There is an accumulation of knowledge going on in my own mind as I read a paper like this. It can be hard to find the patience to work through the details of a paper like this, because they seem at first so far removed from the center of the subject that I am trying to understand. But information about the subject I am studying -- in my case, the accumulation of knowledge -- is abundant, in the sense that there are examples of it everywhere. At a certain point it matters more to do a good job of retaining the right information among all the evidence I observe than to look in the place that has the absolute maximum information content. The detail-oriented state of mind that comes forth when I work through real examples with patience is a kind of post-processing operation. Being in this state of mind doesn’t change what evidence I receive, but it does change how I process and retain that evidence, and, as this paper points out, the way that evidence is processed can at times be more important than finding the absolute most informative evidence. In other words, when evidence is abundant, computation can be more important than evidence.
I think this is real and relevant. We can move between different states of mind by focusing our attention on different kinds of things. For example, working through a single example in detail tips us towards a different state of mind compared to collecting together many different sources. The former is sharp; the latter is broad. Both are useful. The important thing is that when we choose one or the other, we are not just choosing to attend to one kind of evidence or another, we are also choosing a post-processing operation that will process that evidence upon receipt. When we make a choice about where to focus our attention, therefore, it makes sense to consider not just value of information, but also value of computation, because the choice of where to focus our attention affects our state of mind, which affects what kind of computation happens upon receiving the evidence that we focused our attention on, and that computation might make a bigger difference to the understanding that we eventually develop than the choice of information source.

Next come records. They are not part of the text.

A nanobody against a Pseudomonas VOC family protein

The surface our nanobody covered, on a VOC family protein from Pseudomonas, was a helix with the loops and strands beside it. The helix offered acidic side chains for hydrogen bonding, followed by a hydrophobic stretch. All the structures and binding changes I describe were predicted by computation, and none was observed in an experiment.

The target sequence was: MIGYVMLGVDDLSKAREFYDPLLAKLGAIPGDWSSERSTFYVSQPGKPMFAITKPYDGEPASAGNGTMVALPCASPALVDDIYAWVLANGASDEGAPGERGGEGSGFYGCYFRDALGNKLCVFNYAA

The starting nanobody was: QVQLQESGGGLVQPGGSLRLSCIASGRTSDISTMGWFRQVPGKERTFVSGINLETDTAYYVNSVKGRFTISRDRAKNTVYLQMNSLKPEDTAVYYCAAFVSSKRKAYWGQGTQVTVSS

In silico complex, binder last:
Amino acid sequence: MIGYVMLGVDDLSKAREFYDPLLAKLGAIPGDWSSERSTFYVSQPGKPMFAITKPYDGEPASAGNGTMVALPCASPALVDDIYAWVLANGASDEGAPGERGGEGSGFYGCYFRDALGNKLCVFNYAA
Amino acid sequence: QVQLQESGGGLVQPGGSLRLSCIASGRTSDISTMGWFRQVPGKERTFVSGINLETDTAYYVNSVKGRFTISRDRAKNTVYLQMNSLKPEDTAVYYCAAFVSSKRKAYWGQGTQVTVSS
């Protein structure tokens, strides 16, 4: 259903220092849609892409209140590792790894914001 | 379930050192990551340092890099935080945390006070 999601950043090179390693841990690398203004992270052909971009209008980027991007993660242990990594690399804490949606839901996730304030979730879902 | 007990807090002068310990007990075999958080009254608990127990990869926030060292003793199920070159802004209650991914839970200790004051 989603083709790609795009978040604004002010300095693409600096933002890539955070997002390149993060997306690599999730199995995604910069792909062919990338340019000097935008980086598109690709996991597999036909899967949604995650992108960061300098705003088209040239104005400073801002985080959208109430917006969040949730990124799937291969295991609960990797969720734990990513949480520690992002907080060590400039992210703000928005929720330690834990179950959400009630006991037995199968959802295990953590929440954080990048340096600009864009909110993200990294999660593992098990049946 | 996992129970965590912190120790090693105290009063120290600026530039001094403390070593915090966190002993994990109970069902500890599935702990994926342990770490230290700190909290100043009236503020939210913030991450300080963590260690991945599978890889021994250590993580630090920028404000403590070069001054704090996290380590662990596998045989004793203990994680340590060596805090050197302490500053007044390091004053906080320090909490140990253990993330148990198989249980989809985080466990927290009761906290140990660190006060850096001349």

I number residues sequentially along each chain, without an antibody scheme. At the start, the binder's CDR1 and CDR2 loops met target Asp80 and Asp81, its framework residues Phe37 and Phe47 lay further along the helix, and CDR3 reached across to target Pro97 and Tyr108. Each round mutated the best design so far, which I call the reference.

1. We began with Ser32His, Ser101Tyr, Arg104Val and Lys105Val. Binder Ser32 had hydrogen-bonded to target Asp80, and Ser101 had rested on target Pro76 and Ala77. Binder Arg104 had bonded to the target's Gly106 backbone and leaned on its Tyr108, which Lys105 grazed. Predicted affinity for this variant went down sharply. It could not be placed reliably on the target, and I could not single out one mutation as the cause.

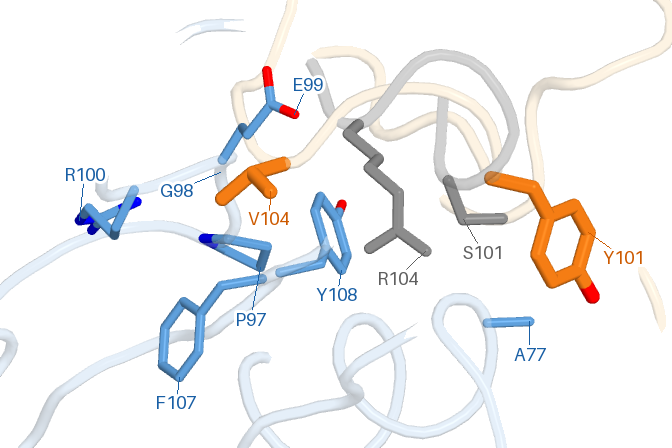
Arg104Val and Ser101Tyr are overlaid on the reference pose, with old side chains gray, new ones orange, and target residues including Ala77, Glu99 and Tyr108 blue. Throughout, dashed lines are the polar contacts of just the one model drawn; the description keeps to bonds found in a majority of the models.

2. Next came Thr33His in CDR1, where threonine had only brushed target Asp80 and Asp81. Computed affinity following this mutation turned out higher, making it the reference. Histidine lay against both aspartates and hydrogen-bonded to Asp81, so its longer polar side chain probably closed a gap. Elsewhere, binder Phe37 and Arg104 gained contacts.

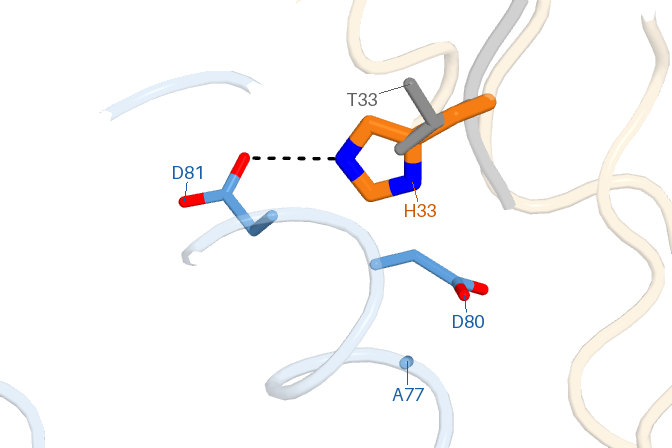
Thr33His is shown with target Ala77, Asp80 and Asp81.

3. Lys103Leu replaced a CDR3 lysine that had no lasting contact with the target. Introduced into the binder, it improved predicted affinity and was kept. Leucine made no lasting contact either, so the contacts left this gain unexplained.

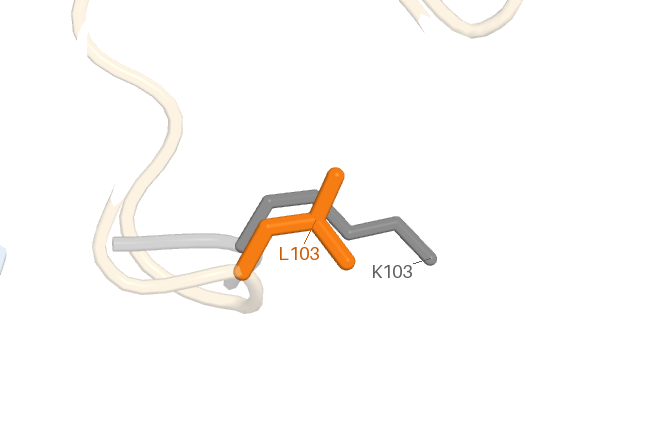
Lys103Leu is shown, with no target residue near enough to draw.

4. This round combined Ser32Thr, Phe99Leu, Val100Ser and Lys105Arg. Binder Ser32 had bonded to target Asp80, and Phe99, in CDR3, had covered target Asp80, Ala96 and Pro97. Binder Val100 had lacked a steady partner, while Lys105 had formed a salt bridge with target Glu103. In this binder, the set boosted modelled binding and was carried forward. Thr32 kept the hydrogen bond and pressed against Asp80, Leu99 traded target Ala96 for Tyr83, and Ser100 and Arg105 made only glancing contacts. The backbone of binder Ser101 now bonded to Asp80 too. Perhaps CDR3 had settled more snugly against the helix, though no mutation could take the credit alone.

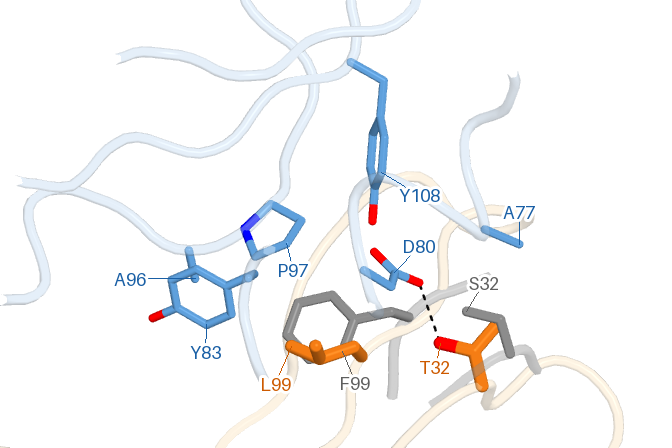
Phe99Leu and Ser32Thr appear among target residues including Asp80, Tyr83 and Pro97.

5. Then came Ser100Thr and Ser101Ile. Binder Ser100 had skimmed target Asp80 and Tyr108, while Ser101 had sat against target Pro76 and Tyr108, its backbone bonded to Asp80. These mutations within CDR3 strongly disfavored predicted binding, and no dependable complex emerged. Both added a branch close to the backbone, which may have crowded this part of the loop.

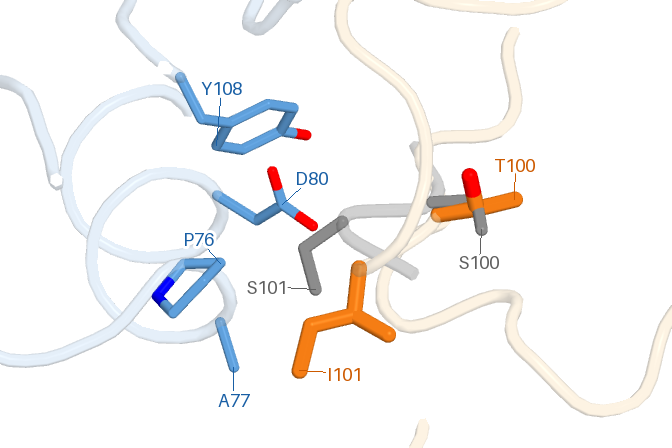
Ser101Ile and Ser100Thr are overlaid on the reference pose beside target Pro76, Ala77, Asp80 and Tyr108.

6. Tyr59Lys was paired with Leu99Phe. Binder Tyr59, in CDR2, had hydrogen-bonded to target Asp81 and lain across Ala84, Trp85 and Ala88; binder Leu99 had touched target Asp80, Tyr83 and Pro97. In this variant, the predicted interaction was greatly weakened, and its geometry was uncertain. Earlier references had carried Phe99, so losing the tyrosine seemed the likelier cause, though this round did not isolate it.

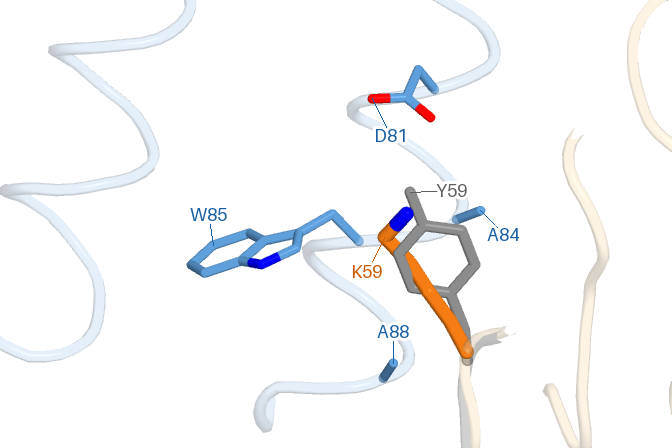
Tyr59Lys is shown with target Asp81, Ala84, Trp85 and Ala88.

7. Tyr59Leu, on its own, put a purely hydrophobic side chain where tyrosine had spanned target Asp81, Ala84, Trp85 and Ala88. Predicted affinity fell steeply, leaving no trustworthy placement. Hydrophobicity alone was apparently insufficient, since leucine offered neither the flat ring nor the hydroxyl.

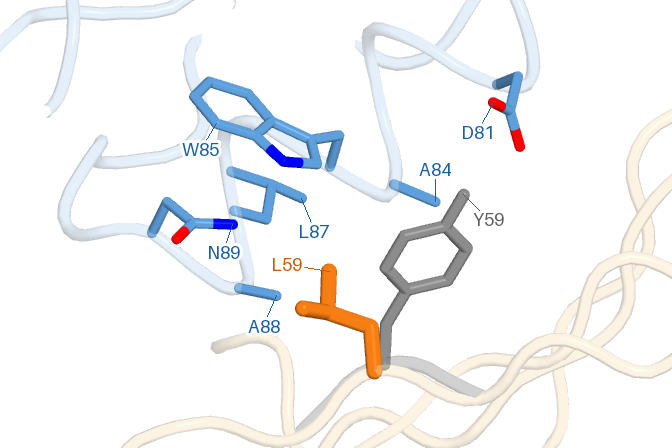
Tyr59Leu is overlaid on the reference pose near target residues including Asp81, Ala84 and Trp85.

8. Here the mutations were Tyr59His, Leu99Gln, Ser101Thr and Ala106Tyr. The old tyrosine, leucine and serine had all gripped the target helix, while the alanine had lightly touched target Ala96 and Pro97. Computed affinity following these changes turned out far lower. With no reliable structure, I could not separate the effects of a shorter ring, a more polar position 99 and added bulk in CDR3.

In terms of understanding the accumulation of knowledge, this paper provides only a little bit of help. We still don’t understand what knowledge looks like at the level of physics, and we still can’t really say what a given entity in the world does or does not know about. In particular, we still cannot determine whether my robot vacuum is developing an understanding of, say, human psychology, or is merely recording data, and we still don’t have a good account of the role of knowledge in embedded agency. Those are the goals of this project.